GIVEN ENTRIES →
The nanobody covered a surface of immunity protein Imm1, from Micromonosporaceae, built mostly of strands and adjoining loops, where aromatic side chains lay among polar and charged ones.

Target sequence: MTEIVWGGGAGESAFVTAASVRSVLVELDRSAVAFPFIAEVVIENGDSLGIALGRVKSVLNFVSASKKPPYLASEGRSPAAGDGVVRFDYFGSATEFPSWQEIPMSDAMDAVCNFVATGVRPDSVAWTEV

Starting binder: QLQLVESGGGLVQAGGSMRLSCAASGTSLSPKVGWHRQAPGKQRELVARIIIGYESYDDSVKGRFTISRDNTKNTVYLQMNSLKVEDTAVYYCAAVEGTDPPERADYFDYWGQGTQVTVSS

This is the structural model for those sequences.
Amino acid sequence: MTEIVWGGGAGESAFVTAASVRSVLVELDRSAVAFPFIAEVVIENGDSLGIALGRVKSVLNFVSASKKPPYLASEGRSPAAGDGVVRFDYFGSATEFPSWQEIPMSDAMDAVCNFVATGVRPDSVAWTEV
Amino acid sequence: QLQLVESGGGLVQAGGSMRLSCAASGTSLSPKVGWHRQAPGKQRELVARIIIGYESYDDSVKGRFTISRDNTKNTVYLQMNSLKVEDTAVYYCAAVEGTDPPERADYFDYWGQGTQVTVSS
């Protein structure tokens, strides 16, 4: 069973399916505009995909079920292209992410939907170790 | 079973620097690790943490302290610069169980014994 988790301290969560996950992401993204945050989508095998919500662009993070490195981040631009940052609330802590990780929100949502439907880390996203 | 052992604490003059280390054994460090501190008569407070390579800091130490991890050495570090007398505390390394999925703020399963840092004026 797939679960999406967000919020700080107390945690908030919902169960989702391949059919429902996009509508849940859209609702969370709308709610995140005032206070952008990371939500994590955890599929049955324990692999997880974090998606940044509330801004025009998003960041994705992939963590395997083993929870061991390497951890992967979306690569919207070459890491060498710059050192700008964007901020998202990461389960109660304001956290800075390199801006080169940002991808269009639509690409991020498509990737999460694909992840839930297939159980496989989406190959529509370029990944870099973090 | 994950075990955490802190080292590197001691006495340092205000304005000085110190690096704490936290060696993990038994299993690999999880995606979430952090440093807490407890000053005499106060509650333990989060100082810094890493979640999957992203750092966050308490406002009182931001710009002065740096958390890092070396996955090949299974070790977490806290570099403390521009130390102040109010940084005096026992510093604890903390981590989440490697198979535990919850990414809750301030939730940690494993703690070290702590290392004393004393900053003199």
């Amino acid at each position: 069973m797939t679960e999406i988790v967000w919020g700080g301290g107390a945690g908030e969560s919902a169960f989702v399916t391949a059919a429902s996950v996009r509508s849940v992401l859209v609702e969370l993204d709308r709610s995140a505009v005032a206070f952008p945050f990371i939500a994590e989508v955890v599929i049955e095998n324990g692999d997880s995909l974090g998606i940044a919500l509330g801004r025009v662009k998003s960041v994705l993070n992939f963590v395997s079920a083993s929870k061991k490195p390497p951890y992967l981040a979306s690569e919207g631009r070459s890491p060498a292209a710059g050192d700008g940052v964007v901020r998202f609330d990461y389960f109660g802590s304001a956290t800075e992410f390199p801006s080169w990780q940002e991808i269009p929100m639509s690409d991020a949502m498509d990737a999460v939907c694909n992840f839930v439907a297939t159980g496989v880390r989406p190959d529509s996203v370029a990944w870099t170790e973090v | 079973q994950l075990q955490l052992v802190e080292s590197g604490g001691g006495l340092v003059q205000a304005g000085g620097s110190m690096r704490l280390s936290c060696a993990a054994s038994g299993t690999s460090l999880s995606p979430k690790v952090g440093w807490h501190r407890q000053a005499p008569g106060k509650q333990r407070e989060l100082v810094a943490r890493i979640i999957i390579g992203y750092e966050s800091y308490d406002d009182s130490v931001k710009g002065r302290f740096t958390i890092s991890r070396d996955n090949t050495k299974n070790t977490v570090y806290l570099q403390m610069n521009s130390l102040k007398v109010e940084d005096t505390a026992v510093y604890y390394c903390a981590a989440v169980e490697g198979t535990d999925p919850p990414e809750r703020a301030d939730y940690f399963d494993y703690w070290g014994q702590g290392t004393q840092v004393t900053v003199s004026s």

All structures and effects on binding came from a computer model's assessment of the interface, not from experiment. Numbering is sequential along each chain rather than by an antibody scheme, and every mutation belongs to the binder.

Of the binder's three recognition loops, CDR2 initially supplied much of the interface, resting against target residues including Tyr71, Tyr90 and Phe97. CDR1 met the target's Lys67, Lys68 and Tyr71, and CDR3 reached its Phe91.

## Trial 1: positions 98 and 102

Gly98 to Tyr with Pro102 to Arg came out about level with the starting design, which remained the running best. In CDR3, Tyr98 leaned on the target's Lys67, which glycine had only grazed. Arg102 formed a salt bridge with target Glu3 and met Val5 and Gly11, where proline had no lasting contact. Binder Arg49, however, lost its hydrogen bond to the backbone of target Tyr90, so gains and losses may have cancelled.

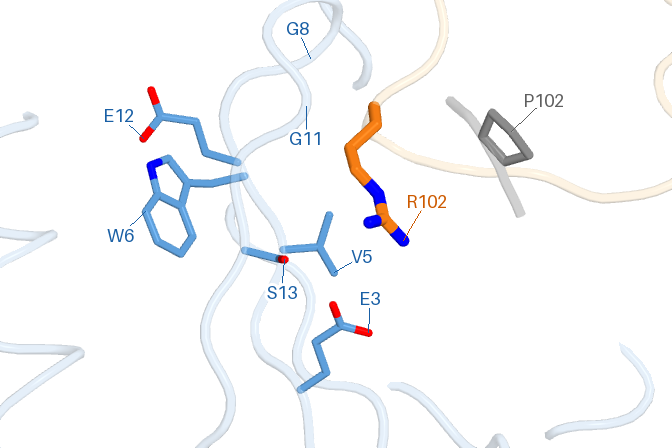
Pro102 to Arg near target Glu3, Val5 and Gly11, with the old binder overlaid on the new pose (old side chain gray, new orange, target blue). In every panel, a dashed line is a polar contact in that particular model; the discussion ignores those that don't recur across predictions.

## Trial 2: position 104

...

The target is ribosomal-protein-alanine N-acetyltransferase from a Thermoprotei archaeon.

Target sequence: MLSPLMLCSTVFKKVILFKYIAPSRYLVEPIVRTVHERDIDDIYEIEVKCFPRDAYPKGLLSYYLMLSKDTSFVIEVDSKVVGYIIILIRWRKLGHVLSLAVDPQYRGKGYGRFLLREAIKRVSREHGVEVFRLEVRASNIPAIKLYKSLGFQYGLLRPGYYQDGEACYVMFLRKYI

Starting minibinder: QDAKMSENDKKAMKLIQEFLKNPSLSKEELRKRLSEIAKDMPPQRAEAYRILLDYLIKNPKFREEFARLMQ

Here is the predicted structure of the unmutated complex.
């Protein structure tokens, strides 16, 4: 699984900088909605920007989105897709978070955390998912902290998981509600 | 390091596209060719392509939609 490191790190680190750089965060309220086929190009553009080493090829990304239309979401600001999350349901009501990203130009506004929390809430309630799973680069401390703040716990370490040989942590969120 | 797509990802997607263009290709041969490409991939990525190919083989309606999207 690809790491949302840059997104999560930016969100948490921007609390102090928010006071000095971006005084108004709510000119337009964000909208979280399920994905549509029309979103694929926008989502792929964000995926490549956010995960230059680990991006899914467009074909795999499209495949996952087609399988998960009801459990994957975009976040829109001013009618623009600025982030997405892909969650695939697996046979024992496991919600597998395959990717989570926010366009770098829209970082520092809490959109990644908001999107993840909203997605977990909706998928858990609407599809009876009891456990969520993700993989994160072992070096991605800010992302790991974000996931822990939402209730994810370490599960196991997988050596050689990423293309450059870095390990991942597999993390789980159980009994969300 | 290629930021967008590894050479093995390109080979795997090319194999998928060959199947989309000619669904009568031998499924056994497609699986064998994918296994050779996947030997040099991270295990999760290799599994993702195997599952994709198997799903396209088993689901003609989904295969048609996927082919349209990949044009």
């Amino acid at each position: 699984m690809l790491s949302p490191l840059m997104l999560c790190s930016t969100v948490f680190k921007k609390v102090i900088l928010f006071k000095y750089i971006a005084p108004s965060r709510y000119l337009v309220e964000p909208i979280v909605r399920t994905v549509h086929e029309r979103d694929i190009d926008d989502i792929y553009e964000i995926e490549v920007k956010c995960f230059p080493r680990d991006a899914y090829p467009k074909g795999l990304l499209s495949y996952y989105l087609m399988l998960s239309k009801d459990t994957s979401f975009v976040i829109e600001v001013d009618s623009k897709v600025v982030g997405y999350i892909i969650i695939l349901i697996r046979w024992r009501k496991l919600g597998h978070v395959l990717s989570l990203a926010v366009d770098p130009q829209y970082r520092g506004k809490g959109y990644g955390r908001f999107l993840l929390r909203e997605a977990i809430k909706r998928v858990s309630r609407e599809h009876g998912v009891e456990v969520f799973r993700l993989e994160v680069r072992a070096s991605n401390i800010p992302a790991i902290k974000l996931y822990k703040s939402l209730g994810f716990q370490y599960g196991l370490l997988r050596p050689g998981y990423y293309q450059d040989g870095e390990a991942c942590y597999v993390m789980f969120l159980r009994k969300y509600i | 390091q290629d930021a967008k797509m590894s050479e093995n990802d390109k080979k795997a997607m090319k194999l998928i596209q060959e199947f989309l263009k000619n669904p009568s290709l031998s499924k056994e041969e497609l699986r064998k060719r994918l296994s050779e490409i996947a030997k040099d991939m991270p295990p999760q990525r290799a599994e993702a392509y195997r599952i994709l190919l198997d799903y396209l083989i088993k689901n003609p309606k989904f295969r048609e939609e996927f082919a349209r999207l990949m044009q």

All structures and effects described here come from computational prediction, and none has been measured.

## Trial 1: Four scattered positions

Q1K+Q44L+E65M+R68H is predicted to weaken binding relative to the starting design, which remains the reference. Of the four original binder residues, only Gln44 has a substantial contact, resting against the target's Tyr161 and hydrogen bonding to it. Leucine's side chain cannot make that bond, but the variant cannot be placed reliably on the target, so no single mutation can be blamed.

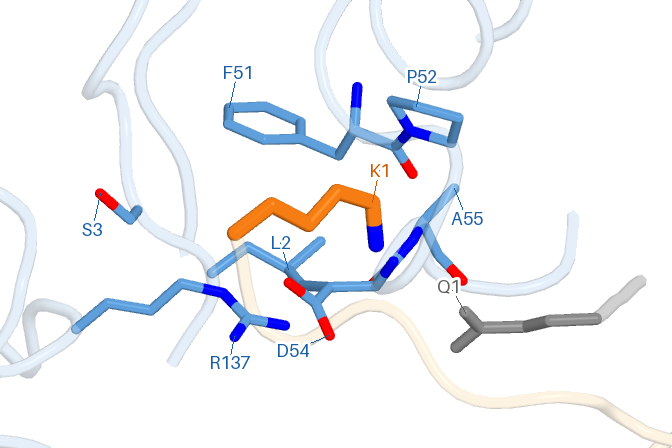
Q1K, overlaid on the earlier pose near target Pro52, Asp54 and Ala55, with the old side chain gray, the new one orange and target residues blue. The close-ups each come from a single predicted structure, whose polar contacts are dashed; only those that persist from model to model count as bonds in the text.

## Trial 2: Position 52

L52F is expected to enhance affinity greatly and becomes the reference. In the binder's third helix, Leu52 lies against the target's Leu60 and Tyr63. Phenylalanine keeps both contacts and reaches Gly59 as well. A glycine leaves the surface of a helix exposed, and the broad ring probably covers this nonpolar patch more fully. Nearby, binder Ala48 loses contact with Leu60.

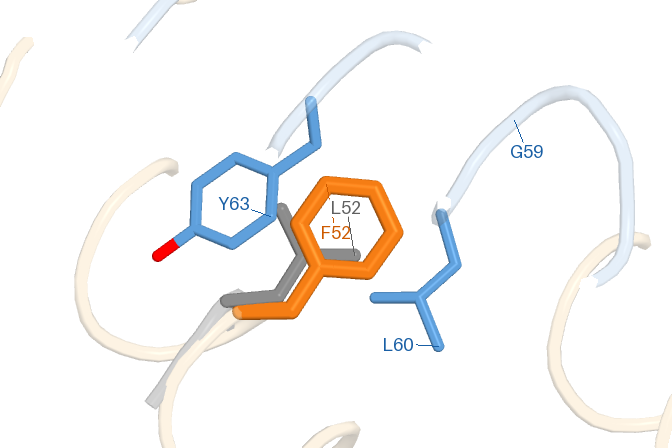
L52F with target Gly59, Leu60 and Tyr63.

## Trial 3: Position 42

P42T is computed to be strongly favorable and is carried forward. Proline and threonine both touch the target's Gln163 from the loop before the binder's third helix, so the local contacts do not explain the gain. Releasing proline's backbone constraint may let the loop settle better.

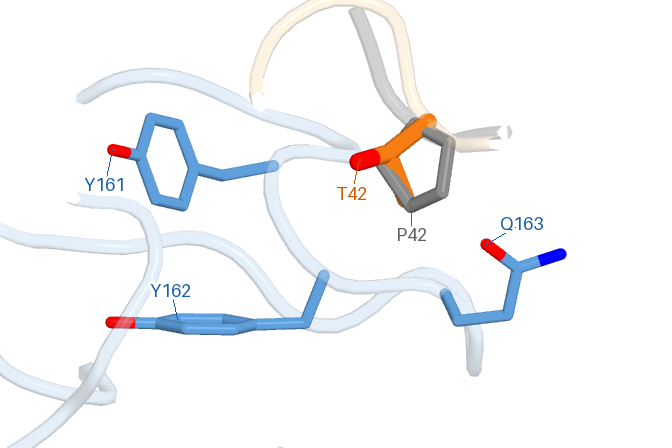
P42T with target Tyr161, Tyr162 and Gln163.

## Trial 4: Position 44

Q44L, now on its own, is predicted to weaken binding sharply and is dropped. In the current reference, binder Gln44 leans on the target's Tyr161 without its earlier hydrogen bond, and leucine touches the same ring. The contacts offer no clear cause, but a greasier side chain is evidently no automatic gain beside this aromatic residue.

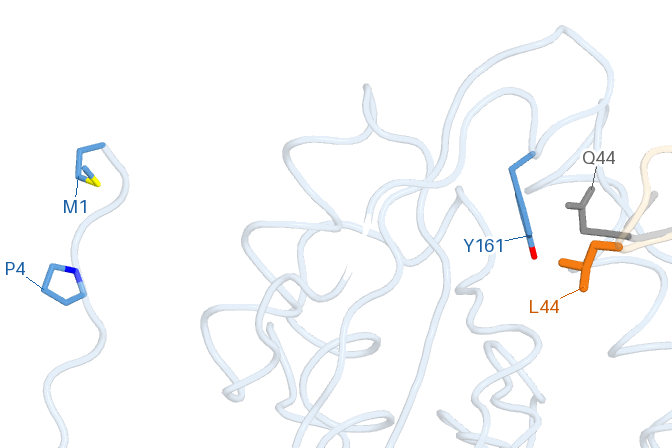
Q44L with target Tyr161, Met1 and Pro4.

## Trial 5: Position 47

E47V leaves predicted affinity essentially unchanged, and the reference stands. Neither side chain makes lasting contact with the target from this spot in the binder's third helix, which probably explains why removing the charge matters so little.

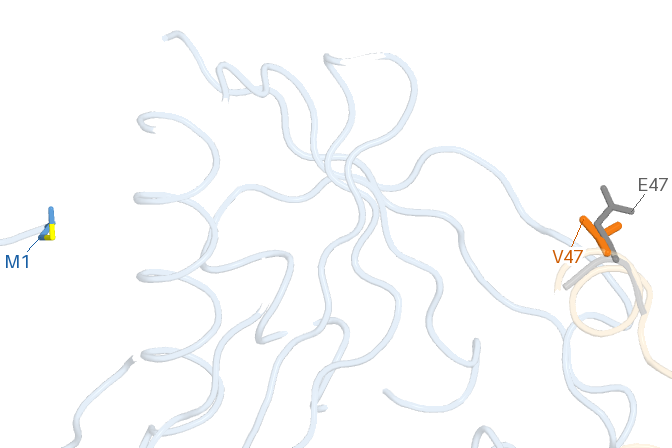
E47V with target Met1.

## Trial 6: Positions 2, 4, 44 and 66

ACTIVITY →
Wherever "QLQLVESGGGLVQAGGSMRLSCAASGTSLSPKVGWHRQAPGKQRELVARIIIGYESYDDSVKGRFTISRDNTKNTVYLQMNSLKVEDTAVYYCAAVEGTDPPERADYFDYWGQGTQVTVSS" appears in a line of the entries, copy that line.

ANSWER TO THE PROBLEM →
Starting binder: QLQLVESGGGLVQAGGSMRLSCAASGTSLSPKVGWHRQAPGKQRELVARIIIGYESYDDSVKGRFTISRDNTKNTVYLQMNSLKVEDTAVYYCAAVEGTDPPERADYFDYWGQGTQVTVSS
Amino acid sequence: QLQLVESGGGLVQAGGSMRLSCAASGTSLSPKVGWHRQAPGKQRELVARIIIGYESYDDSVKGRFTISRDNTKNTVYLQMNSLKVEDTAVYYCAAVEGTDPPERADYFDYWGQGTQVTVSS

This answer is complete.